Mais seriez-vous jaloux? C’est cela je parie!
Briancourt
- Vous avez bu, madame, avec ce serviteur!
La marquise
Abandonnez pour moi le ton de précepteur!
Cette journée vraiment me parait peu banale,
Chacun veut à son tour me faire la morale,
Ma suivante, ma soeur Thérèse et même vous.
Il ne manque, voyez, vraiment que mon époux.
Briancourt
- Je me sens maladroit Vous aviez de la peine
C’est pour y échapper, n’est-ce pas, Madeleine,
Que vous avez encore absorbé ces liqueurs
Qui vous troublent l’esprit et vous font mal au coeur.
La marquise
Ce jour, désespérée de mourir j’eus l’envie.
Sainte-croix peut, s’il veut, disposer de ma vie
Et ce qui est plus grave perdre aussi ma maison.
Briancourt
- Madame , la boisson fausse votre raison.
La marquise
-Plaignez-moi Briancourt, je suis très malheureuse.

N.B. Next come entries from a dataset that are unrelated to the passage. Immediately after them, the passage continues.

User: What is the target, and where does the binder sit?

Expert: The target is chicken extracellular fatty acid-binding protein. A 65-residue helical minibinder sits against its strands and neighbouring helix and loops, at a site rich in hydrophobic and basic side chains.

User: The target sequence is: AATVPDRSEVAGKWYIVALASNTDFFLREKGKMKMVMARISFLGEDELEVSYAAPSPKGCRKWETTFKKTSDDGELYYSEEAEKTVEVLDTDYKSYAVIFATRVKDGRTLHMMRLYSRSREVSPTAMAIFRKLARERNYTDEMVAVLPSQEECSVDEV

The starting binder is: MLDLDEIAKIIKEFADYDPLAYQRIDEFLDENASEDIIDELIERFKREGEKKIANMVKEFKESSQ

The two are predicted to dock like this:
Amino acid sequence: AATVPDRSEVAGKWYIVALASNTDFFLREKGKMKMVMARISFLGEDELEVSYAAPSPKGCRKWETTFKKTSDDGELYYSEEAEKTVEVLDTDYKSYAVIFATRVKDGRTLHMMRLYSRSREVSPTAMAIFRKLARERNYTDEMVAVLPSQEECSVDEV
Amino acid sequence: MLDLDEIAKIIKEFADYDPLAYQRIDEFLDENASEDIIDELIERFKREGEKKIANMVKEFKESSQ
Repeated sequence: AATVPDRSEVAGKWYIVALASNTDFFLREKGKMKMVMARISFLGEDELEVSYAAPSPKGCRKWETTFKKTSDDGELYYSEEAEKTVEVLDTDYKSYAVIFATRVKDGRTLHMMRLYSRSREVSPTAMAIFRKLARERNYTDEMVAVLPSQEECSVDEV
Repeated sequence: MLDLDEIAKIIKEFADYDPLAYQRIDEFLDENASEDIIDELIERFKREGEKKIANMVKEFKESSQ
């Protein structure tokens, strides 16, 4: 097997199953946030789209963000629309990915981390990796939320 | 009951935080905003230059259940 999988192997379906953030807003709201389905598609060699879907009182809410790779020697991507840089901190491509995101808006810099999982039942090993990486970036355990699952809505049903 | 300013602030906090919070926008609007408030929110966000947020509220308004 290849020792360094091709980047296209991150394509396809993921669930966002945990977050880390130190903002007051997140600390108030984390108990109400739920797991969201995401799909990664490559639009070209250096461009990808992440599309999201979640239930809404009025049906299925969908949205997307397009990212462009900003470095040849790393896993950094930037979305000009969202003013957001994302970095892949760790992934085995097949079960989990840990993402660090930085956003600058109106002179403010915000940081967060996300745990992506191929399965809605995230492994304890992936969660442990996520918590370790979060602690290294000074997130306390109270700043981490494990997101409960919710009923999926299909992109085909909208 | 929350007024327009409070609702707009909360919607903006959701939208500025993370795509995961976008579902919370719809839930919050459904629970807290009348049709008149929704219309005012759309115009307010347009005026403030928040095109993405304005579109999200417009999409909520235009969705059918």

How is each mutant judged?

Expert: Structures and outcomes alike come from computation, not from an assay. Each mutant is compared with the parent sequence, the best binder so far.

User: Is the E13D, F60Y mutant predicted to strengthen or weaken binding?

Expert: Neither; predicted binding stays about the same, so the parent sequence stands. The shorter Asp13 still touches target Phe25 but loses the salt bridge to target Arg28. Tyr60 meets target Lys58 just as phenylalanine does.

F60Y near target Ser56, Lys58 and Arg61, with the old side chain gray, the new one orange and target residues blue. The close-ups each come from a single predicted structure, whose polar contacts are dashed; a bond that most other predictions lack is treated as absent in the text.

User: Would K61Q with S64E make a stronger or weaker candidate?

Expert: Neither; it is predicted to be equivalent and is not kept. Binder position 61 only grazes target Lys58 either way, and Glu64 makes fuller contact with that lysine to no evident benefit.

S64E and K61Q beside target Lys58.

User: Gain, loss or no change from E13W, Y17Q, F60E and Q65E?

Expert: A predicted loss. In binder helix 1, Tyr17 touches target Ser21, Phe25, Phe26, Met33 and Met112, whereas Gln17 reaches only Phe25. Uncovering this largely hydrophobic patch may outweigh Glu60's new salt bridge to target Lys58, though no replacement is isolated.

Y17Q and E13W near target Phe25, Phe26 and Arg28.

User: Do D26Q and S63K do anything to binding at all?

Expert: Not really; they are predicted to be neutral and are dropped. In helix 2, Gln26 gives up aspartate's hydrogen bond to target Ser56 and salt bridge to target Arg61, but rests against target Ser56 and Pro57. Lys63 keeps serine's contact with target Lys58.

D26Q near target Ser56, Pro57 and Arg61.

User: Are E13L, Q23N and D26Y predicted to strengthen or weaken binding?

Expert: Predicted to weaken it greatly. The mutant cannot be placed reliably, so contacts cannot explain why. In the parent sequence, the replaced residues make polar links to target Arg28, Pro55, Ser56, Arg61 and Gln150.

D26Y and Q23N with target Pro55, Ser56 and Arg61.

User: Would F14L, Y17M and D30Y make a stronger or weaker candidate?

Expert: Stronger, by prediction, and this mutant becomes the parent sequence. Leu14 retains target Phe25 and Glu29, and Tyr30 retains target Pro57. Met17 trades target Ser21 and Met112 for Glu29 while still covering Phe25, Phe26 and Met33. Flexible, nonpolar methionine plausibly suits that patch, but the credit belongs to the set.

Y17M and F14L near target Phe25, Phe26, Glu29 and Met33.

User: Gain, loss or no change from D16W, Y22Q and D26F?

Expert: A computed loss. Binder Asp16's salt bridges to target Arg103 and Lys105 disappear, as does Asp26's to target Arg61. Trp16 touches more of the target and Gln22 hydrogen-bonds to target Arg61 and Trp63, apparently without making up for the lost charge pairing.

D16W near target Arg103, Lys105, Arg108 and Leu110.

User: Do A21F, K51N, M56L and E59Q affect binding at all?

Ma dévote cadette veut me rendre peureuse
Et me fait craindre aussi pour mon salut au ciel.
Ses paroles tantôt étaient pleines de fiel.

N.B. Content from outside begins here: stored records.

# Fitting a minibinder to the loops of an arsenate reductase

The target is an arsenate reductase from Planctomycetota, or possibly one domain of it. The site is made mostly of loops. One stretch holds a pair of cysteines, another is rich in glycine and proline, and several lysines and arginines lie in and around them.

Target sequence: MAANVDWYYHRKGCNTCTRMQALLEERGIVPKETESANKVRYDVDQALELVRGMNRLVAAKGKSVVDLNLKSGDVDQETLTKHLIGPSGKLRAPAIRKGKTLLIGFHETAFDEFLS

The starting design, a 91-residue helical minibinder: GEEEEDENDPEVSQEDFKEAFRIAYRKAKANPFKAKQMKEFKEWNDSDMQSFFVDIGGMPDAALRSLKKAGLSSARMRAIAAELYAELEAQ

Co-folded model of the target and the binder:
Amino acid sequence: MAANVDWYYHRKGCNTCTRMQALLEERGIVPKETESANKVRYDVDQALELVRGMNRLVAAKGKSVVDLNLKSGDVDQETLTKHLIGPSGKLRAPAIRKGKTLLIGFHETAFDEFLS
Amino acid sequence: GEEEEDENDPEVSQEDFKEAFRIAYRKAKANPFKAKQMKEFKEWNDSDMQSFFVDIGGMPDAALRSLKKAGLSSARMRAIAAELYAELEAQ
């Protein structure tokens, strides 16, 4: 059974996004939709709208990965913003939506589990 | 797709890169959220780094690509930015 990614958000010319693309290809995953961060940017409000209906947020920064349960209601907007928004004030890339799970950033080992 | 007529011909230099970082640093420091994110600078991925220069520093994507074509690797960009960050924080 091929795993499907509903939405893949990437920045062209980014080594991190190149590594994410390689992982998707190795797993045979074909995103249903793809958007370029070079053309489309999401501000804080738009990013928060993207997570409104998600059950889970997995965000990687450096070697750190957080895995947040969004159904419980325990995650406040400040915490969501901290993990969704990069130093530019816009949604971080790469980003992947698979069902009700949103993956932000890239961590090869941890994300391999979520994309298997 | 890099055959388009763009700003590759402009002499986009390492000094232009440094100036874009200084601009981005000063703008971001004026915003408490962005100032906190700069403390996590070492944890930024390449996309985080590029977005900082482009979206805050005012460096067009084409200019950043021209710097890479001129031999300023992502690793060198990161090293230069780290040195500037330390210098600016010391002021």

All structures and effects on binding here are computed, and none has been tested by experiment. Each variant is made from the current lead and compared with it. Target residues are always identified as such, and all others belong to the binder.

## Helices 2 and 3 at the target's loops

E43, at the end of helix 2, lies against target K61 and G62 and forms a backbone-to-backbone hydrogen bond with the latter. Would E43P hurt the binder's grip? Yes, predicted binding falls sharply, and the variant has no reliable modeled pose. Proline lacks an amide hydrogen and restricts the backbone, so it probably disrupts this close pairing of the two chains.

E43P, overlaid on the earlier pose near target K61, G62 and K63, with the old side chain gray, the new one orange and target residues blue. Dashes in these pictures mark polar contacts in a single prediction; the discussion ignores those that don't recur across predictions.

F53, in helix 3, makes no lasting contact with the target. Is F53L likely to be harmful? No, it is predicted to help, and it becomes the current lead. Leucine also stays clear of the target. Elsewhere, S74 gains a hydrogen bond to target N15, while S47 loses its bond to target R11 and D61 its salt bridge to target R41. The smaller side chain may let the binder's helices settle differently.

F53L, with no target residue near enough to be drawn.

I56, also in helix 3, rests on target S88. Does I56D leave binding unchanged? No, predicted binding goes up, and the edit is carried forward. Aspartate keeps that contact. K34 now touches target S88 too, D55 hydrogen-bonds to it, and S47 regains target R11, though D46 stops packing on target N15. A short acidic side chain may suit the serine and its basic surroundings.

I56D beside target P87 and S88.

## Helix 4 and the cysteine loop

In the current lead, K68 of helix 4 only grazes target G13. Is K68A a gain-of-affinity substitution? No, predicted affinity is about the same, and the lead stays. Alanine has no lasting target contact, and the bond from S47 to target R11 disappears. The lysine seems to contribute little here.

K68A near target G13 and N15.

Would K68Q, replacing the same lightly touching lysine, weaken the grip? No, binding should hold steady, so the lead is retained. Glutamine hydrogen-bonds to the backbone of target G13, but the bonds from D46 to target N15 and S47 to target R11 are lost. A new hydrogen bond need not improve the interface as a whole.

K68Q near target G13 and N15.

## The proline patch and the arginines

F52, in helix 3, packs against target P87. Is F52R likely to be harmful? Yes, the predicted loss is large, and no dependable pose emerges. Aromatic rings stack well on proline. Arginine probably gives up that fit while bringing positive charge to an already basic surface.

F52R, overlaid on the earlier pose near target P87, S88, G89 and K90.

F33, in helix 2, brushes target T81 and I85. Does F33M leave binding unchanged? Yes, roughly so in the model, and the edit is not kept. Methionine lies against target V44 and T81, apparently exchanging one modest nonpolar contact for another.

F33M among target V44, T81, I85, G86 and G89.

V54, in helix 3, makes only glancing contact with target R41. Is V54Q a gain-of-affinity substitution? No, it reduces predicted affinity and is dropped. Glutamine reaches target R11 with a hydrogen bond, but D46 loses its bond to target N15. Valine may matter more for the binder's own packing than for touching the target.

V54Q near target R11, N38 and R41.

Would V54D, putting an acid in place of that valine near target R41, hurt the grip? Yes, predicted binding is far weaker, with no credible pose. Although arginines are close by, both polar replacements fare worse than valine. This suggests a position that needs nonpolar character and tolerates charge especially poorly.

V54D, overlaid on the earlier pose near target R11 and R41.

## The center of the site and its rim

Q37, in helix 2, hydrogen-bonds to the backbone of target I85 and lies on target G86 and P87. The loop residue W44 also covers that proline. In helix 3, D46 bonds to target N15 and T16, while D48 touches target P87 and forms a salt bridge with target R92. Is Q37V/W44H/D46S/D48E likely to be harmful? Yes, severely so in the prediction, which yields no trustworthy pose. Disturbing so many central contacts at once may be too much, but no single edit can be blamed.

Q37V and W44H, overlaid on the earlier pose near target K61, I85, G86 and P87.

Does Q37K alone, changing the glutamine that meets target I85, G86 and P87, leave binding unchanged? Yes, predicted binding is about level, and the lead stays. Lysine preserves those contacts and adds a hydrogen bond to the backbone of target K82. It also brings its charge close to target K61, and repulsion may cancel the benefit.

J ’ai tellement pêché! Je m’accuse, mon père.
Briancourt
- Retrouvez vos esprits, détendez-vous ma chère !
J’ignore ce qu’a pu vous dire votre soeur
Moi, je suis votre amant, non votre confesseur.
La marquise
- Peu importe! Aujourd’hui je veux tout vous apprendre
Peut-être pourrez-vous m’aider à me comprendre.
Ne m’interrompez point que je n’aie achevé.

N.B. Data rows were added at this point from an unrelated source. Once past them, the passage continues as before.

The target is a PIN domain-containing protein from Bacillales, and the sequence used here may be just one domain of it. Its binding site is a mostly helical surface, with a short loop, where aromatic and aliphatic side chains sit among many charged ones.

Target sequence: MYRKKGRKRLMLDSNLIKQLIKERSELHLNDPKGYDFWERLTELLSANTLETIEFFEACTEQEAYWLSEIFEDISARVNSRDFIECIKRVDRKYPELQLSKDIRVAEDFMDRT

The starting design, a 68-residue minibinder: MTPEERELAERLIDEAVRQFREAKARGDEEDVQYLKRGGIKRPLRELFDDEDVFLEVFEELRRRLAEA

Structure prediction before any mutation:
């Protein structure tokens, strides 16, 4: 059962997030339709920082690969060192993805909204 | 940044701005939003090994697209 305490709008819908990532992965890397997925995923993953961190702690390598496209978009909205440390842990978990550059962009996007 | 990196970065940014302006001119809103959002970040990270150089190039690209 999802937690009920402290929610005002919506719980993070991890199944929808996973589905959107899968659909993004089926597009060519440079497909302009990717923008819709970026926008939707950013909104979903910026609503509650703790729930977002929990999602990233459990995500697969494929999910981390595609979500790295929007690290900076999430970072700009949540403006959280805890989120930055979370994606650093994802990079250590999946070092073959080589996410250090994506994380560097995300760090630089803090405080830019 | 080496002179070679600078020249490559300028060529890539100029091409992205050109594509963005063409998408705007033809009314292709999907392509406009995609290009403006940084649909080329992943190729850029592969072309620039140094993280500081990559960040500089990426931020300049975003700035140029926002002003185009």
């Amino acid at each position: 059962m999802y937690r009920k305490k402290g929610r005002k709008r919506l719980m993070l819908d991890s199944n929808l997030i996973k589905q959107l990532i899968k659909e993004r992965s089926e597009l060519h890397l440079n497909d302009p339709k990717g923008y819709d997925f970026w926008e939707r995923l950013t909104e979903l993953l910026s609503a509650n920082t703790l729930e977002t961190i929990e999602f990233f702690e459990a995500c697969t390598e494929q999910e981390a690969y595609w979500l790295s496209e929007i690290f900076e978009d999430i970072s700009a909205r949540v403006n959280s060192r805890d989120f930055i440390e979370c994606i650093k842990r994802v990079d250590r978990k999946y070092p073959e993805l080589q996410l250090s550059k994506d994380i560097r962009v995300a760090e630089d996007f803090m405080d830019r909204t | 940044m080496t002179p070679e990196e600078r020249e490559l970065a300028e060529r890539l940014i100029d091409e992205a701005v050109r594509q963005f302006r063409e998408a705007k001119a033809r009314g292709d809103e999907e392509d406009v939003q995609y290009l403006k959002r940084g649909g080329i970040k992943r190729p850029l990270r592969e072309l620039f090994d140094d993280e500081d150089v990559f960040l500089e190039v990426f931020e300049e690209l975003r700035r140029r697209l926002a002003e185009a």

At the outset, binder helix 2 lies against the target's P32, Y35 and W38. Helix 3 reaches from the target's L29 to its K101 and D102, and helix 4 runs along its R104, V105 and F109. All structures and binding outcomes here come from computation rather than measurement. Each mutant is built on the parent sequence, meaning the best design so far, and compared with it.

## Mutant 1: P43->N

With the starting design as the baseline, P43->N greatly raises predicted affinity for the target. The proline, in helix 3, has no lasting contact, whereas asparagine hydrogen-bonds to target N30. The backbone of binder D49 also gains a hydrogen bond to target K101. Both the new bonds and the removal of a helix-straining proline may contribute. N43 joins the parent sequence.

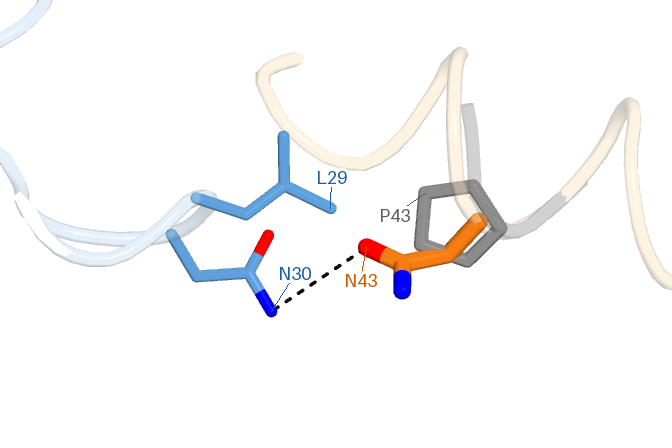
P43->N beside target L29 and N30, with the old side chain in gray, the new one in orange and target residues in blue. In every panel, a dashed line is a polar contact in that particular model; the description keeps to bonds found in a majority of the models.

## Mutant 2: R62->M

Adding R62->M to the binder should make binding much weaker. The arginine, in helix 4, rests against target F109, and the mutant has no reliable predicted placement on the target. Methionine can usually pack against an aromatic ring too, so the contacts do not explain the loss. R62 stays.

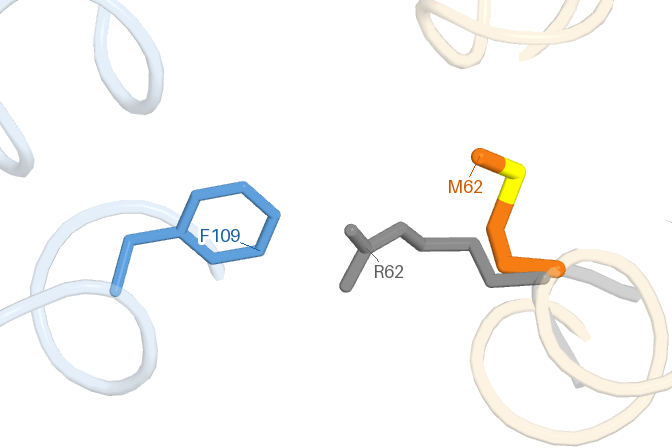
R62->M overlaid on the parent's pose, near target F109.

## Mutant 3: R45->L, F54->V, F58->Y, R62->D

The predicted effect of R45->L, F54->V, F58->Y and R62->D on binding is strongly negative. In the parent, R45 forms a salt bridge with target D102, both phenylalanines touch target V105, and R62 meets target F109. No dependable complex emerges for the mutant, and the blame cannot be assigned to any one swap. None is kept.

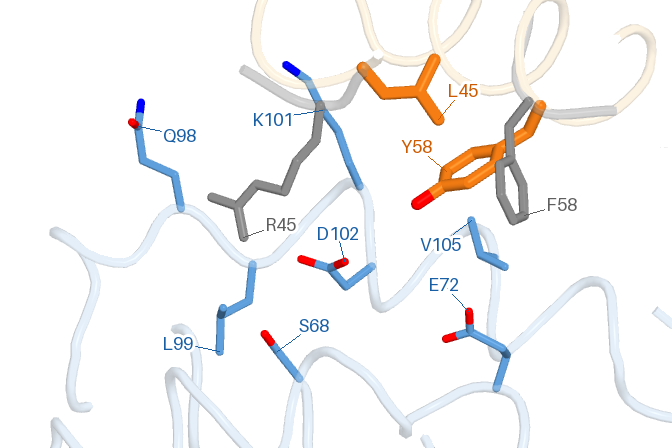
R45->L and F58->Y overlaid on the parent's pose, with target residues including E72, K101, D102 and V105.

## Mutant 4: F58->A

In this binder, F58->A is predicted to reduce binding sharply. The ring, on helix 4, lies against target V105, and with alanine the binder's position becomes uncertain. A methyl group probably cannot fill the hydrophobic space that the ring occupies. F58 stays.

J’espère qu’un poids lourd me sera enlevé.
Ecrivez, Briancourt, mon père, je m’accuse.
Je ne trouve en ce jour que de faibles excuses
Au mal qu’à mes proches j’ai voulu infliger.
D’un incessant remords je me trouve affligée.
Écrivez Briancourt! d’humeur vive et fière,
Pour n’être point vendue, je fus incendiaire.
J’ai brûlé de mes mains note propre maison
Et j’ai toujours pensé que j’avais eu raison.
J’ai pêché par envie et manque de tendresse
Pour ceux qui m’entouraient de soins en ma jeunesse.
J’aimais la vie, l’amour et les jeux défendus.
Mon amant qui fut pris dans un piège tendu.
Sortit de la Bastille en ayant une poudre
Aux effets aussi forts que le feu de la foudre.
Mon père y succomba, mes deux frères aussi.
Je n’en eus pour longtemps vraiment aucun souci.
J’en avais recueilli une énorme richesse
Que j’ai dilapidée dans le jeu et l’ivresse.
- Briancourt
- Qu’inventez-vous, madame?
- Ne m’interrompez pas!
L’orgueil qui m’habitait est certes toujours là.
Je voudrais pour mon fils un rang des plus illustres.
J’ai voulu supprimer sa soeur manquant de lustre
Mais l’instinct maternel reprenant le dessus,
Je l’ai sauvée à temps, elle ne l’a pas su.